▶ [Problem statement]
When a line of the entries contains "methionine", please list that line.

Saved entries
/---

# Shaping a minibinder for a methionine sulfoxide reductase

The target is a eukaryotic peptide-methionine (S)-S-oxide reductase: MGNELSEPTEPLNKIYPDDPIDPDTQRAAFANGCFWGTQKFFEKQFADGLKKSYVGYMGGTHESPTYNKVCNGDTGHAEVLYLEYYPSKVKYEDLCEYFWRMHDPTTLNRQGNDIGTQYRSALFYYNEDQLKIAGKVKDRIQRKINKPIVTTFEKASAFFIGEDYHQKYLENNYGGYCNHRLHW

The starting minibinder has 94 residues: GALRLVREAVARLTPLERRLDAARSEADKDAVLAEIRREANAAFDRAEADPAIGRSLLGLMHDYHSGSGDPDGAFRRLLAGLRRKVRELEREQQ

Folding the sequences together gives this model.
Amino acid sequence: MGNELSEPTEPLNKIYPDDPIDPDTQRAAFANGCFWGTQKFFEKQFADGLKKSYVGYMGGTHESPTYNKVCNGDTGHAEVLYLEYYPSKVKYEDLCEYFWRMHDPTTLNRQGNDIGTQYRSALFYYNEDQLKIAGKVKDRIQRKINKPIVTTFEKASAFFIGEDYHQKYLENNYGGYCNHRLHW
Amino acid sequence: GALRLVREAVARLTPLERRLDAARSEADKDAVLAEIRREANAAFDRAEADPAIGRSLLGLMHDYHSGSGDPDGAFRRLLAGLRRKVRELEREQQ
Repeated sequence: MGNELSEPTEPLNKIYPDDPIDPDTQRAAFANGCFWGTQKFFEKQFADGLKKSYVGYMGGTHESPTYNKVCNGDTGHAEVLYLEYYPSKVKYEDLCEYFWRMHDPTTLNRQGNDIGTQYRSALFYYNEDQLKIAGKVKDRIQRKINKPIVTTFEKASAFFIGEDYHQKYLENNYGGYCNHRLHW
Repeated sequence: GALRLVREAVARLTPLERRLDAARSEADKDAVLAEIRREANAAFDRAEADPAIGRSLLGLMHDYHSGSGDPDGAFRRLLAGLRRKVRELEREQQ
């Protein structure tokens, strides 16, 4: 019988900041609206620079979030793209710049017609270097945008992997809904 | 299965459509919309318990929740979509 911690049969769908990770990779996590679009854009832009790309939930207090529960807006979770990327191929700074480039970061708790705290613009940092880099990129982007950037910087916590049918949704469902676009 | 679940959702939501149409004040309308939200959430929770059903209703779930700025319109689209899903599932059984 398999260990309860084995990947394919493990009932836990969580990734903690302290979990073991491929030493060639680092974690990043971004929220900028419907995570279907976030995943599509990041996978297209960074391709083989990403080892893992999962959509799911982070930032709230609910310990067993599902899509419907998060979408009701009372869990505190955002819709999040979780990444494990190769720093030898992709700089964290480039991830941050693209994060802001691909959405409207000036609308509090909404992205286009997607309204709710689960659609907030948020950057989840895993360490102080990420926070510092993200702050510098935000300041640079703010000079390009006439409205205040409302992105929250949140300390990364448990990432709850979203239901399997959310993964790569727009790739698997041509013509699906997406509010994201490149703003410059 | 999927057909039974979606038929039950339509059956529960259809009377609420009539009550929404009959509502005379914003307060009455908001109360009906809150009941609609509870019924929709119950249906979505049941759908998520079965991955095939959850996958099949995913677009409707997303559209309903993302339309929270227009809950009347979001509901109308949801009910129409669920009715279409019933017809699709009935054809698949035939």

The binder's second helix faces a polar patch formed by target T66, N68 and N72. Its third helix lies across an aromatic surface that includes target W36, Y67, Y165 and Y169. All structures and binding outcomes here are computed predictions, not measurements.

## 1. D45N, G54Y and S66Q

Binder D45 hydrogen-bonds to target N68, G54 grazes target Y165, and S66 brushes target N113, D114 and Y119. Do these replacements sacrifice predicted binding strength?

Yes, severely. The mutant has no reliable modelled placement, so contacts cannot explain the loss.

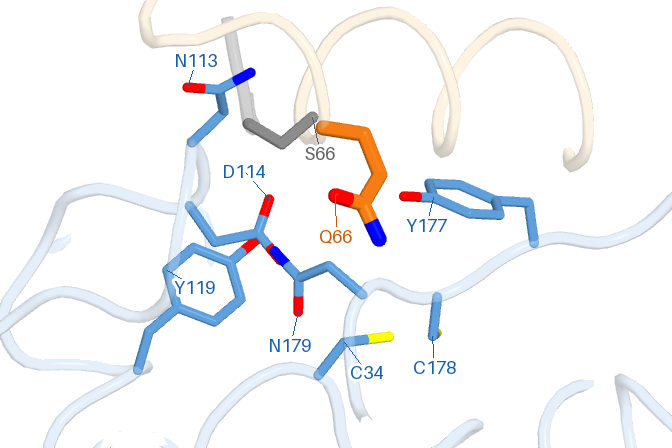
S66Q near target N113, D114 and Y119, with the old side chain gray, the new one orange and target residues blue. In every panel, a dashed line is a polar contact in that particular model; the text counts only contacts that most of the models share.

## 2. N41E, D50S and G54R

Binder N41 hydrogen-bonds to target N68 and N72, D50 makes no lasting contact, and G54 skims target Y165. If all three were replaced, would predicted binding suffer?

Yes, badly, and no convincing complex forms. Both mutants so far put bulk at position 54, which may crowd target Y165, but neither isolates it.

\---

▶ [Answer to the problem]
# Shaping a minibinder for a methionine sulfoxide reductase
The target is a eukaryotic peptide-methionine (S)-S-oxide reductase: MGNELSEPTEPLNKIYPDDPIDPDTQRAAFANGCFWGTQKFFEKQFADGLKKSYVGYMGGTHESPTYNKVCNGDTGHAEVLYLEYYPSKVKYEDLCEYFWRMHDPTTLNRQGNDIGTQYRSALFYYNEDQLKIAGKVKDRIQRKINKPIVTTFEKASAFFIGEDYHQKYLENNYGGYCNHRLHW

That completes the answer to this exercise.